§ **ACTIVITY**
The exercise asks you to copy every line below in which "bacterial" appears.

§ **DATASET CONTENT**

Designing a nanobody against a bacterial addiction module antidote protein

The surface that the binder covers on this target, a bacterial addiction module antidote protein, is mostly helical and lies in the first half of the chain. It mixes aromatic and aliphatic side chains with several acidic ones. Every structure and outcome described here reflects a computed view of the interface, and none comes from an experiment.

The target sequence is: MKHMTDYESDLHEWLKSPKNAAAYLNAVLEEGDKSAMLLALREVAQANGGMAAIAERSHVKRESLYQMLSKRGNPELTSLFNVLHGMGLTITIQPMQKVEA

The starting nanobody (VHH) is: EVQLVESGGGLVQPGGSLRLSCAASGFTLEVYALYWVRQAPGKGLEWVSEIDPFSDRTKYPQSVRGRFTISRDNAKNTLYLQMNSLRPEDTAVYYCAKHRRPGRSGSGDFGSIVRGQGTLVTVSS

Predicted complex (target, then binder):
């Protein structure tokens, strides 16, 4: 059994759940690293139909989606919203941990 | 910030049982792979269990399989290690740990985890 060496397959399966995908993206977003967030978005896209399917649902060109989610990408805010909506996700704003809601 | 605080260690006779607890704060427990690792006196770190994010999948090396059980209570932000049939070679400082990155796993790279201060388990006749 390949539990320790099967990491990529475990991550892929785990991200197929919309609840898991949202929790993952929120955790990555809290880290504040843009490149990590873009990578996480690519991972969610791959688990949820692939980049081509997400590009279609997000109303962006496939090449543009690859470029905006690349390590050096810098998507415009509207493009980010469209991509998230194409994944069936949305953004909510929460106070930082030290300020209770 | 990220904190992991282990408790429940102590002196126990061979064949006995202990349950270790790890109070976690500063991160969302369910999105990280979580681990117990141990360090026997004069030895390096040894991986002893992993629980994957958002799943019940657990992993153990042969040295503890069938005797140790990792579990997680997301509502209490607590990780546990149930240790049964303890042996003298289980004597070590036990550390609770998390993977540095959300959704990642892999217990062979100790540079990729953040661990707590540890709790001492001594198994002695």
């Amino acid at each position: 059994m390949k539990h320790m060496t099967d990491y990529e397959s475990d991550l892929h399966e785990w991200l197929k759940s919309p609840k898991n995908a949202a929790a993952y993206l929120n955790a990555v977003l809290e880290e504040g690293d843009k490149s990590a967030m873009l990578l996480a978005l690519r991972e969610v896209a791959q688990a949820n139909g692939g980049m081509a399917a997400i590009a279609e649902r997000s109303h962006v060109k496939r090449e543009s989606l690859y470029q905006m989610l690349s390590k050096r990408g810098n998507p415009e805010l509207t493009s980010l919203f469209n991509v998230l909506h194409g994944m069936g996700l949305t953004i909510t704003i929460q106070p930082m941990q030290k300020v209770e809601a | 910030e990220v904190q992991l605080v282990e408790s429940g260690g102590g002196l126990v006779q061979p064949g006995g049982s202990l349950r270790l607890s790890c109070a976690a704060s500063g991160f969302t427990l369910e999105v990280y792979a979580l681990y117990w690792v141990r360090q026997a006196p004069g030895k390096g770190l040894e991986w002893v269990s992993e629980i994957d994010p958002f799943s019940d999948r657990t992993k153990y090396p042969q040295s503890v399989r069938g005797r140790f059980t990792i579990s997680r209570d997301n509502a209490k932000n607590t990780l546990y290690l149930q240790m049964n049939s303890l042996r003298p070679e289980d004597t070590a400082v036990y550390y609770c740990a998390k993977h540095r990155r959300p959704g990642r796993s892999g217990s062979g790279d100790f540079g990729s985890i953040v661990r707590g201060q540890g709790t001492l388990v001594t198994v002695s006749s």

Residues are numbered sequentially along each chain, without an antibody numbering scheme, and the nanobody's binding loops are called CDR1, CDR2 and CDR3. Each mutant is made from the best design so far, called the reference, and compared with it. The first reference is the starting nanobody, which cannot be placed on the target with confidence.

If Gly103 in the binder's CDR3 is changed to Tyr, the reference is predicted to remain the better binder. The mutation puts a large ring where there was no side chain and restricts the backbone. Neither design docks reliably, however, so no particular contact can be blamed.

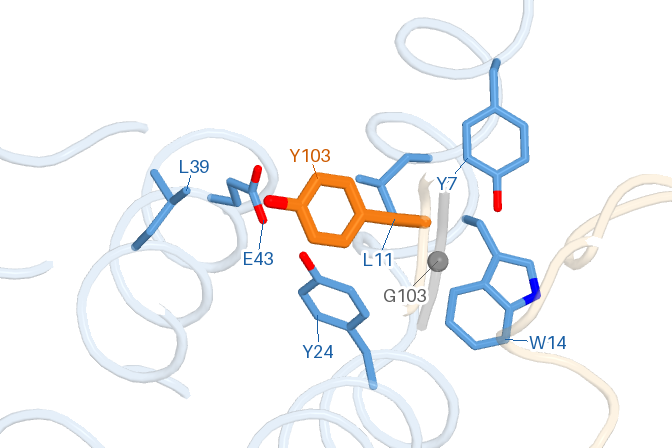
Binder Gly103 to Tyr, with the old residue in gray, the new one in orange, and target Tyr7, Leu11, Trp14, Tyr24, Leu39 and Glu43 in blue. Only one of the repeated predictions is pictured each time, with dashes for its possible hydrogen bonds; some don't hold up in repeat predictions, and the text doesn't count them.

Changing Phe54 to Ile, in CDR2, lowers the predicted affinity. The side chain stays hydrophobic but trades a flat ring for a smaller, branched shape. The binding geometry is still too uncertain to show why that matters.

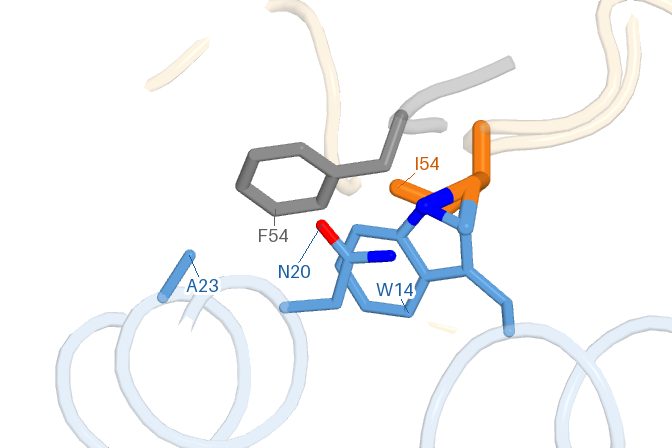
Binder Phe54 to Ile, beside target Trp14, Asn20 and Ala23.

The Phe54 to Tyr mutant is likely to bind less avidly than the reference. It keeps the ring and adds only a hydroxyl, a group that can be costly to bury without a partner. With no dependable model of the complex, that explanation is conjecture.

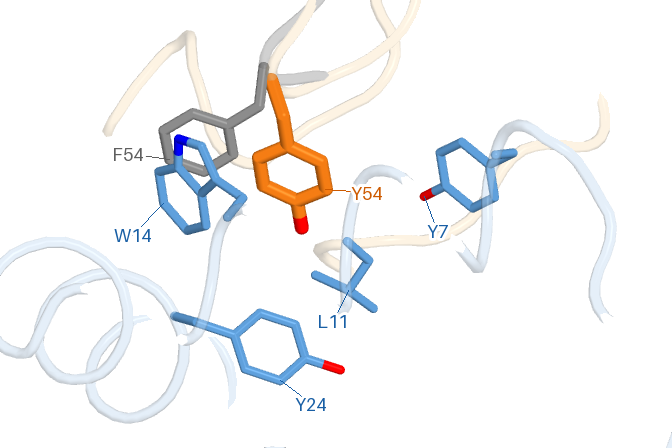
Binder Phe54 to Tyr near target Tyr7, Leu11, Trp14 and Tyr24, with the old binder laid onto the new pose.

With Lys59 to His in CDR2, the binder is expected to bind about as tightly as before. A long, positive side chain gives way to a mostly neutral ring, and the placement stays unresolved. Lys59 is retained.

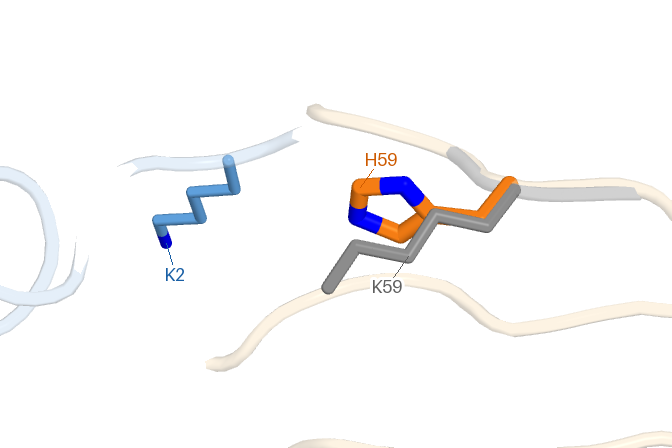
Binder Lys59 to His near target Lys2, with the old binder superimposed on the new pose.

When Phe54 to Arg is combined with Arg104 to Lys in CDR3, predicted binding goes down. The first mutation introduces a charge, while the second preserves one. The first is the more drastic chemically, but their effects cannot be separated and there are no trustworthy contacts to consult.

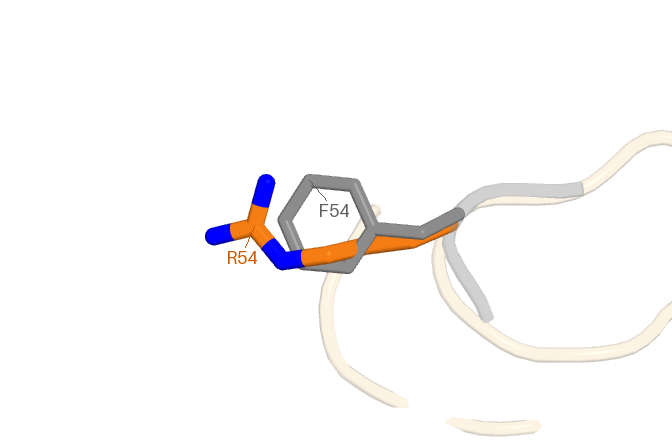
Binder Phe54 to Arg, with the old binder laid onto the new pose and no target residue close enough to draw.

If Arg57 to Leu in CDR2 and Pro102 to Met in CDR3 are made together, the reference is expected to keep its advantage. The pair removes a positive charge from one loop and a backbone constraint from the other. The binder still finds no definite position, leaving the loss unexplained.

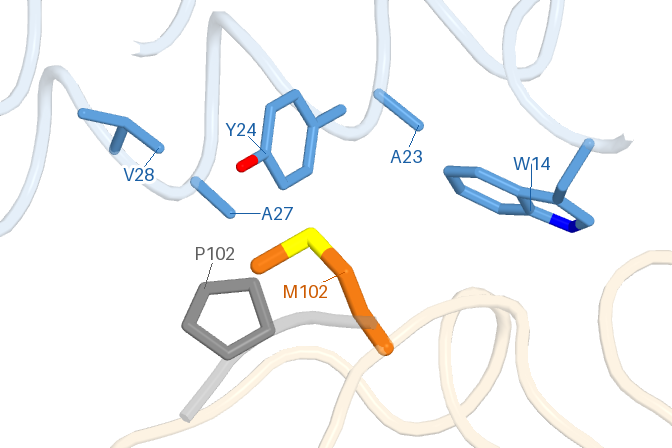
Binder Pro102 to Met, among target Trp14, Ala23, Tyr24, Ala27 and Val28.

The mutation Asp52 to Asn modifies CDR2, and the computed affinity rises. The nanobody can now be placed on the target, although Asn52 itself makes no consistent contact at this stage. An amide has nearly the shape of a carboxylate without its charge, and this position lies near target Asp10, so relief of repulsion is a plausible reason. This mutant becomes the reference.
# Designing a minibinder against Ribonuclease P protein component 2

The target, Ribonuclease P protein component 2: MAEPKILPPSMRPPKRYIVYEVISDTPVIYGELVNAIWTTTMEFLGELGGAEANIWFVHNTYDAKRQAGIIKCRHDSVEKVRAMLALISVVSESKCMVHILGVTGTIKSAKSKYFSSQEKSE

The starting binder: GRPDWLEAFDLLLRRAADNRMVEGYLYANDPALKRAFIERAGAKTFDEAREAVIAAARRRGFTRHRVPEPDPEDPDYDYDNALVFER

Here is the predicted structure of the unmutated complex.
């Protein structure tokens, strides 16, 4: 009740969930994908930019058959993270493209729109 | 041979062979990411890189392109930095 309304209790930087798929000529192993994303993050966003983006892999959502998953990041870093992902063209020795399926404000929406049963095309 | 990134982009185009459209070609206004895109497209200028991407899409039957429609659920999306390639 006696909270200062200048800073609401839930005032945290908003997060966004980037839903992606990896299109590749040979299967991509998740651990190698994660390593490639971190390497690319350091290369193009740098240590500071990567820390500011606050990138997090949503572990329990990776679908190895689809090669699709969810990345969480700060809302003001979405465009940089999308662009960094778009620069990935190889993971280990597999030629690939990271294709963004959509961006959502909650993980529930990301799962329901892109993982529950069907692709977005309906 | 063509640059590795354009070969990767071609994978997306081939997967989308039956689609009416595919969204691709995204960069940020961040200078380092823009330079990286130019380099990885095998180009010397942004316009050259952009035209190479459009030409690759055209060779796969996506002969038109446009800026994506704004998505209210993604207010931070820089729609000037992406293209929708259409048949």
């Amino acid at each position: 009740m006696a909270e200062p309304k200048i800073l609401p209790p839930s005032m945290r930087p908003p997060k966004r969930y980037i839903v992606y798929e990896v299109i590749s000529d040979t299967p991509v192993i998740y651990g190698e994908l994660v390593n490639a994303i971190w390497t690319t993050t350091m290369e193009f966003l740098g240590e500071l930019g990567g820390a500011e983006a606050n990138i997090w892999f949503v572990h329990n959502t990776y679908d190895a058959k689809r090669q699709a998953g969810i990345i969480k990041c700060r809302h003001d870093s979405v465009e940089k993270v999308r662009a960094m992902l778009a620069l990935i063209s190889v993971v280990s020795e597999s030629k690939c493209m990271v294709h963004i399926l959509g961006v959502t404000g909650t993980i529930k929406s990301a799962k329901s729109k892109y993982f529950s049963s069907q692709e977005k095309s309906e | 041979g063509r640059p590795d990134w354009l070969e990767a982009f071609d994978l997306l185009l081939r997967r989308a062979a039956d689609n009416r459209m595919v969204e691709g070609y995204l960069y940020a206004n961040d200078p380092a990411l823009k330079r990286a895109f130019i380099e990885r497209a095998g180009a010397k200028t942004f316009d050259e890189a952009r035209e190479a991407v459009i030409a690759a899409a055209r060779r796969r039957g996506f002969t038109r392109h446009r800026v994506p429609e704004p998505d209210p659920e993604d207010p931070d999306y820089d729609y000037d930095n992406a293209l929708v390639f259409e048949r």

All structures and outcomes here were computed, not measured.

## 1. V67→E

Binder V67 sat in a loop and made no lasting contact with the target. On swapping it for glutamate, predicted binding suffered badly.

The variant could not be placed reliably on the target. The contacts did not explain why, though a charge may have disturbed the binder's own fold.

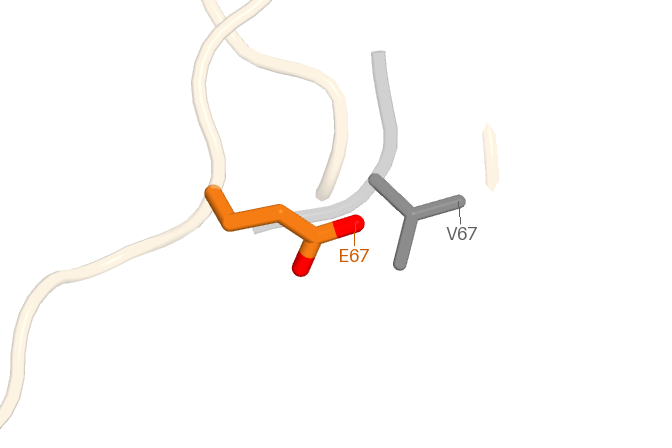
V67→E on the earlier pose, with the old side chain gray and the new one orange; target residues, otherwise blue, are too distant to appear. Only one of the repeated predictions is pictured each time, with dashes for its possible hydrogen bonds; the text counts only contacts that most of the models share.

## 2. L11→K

§ **SOLUTION TO THIS PROBLEM**
Designing a nanobody against a bacterial addiction module antidote protein
The surface that the binder covers on this target, a bacterial addiction module antidote protein, is mostly helical and lies in the first half of the chain. It mixes aromatic and aliphatic side chains with several acidic ones. Every structure and outcome described here reflects a computed view of the interface, and none comes from an experiment.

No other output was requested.